ところが大変な誤解が生じているらしく・・・
- 防衛省:滞空時間から計算した片道航続距離8519kmは間違ってはいないが、地元への説明としては実用的な作戦行動半径の方が望ましい。
- アメリカ軍:1852kmは作戦行動半径のことだと直ぐに説明できるのに「安全保障上の問題から具体的に答えられない」とわざと拒否。
- 西日本新聞:1852kmを片道航続距離だと勘違いしている。
- 防衛省九州防衛局:1852kmが作戦行動半径のことだと気付いていない。
- 教授:問題点に気付いていない。
- 地元民:航続距離くらい教えろと要求。
- 鹿屋市長:防衛省と米軍で説明が違うのはよくないと指摘。
・・・記事に登場する人たちが全員、問題点に気付いていません。いや、アメリカ軍は気付いています。

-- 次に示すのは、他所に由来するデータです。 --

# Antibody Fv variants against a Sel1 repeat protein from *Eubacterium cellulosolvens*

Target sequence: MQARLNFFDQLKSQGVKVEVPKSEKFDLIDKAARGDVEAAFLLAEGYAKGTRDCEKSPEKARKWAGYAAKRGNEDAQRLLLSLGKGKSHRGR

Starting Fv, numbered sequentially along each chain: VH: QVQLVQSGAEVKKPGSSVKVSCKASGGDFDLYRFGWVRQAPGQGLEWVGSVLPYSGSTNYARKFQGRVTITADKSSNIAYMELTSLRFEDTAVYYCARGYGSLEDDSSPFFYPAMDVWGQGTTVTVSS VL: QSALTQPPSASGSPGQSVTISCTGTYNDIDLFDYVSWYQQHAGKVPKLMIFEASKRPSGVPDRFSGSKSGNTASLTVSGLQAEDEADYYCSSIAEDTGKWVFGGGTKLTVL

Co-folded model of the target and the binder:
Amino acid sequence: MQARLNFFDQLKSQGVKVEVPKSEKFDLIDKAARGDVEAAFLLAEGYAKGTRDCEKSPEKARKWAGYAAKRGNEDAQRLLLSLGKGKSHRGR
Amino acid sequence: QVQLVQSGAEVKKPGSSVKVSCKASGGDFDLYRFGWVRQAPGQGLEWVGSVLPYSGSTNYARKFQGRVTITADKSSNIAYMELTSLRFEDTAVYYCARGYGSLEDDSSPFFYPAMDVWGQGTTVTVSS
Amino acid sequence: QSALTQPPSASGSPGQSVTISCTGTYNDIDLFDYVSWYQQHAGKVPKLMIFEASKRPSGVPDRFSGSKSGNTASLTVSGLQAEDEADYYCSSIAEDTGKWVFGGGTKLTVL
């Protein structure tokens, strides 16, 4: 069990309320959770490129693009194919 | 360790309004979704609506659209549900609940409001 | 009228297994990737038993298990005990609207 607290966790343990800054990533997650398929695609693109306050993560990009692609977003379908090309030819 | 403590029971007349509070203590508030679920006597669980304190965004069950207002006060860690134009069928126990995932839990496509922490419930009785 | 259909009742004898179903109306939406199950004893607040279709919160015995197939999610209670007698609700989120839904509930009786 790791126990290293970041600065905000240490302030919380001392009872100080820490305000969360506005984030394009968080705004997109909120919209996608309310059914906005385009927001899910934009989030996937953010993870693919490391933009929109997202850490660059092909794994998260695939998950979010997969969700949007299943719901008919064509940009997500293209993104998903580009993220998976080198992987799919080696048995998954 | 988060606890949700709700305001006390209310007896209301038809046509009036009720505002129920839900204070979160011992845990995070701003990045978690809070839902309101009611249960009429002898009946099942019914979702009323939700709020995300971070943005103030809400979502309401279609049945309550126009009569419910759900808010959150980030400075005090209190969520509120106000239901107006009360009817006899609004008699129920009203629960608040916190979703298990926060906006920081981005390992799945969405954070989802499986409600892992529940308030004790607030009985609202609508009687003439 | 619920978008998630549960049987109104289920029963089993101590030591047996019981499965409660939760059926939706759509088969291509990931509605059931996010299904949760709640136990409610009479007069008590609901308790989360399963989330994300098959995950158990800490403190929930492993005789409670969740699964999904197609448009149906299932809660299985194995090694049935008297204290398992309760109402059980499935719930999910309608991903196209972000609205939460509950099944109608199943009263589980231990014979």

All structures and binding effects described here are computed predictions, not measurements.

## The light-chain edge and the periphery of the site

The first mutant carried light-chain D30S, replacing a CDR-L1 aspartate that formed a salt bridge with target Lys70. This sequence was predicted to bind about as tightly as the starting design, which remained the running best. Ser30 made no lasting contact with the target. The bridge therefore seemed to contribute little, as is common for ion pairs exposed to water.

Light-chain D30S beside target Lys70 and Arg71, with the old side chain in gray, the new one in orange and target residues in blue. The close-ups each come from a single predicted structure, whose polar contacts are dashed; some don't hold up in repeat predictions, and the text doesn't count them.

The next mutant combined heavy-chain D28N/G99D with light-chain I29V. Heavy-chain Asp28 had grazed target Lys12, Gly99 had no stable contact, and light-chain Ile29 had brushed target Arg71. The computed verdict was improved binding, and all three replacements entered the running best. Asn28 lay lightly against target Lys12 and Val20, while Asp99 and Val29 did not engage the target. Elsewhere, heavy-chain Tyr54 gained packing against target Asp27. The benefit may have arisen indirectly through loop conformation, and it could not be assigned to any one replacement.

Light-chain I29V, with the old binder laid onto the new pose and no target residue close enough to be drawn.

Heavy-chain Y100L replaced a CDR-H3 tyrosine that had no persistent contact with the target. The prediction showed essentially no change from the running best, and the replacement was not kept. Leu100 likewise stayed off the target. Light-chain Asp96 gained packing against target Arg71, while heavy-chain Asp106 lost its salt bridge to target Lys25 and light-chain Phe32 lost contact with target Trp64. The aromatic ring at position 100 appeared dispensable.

しかし正確な数字はなるべく秘匿しておきたいので説明を拒否しています。
実はアメリカ軍は兵器のスペックについて全般的にこのような感じで、F-35戦闘機の航続距離についても正確な数字を発表しておらず、誤解しそうな記述をわざと行っています。嘘は吐いていないけれど、不親切な説明で本当の数字を隠しています。
MQ-9リーパー無人機の航続距離について片道航続距離なのか作戦行動半径なのかはっきり示さず、説明を要求されても拒否する態度は、F-35戦闘機のこれと同じ意図なのでしょう。正確には教えたくないのです。
日本の防衛省がMQ-9リーパーの航続距離を8519km(片道)としたのは、アメリカ軍が教えてくれず(あるいは教えてはいるが公表させてもらえない)、最大滞空時間と巡航速度を掛け算して自分で計算し推測した数値なのだろうと思います。
こうして軍事機密(というほどのものではないが)としてMQ-9リーパーの正確な航続距離が秘匿されたまま、わざと不十分な説明のまま、配布資料を配ったことになります。
このようなややこしい話を一般メディアに気付けと要求するのは酷な話ですし、アメリカ軍にいくら要求しても「安全保障上の問題から具体的に答えられない」という説明を繰り返すだけでしょう。もはや日本防衛省側で正しい説明を行うしかなさそうですが、航空自衛隊がF-35戦闘機の航続距離の正確な数字を公式サイトに記載できていないのを見ると、MQ-9リーパーについても正確な説明は期待できそうにありません。
せめてMQ-9リーパーの1852kmは作戦行動半径である旨くらいは、説明してもいいとは思うのですが。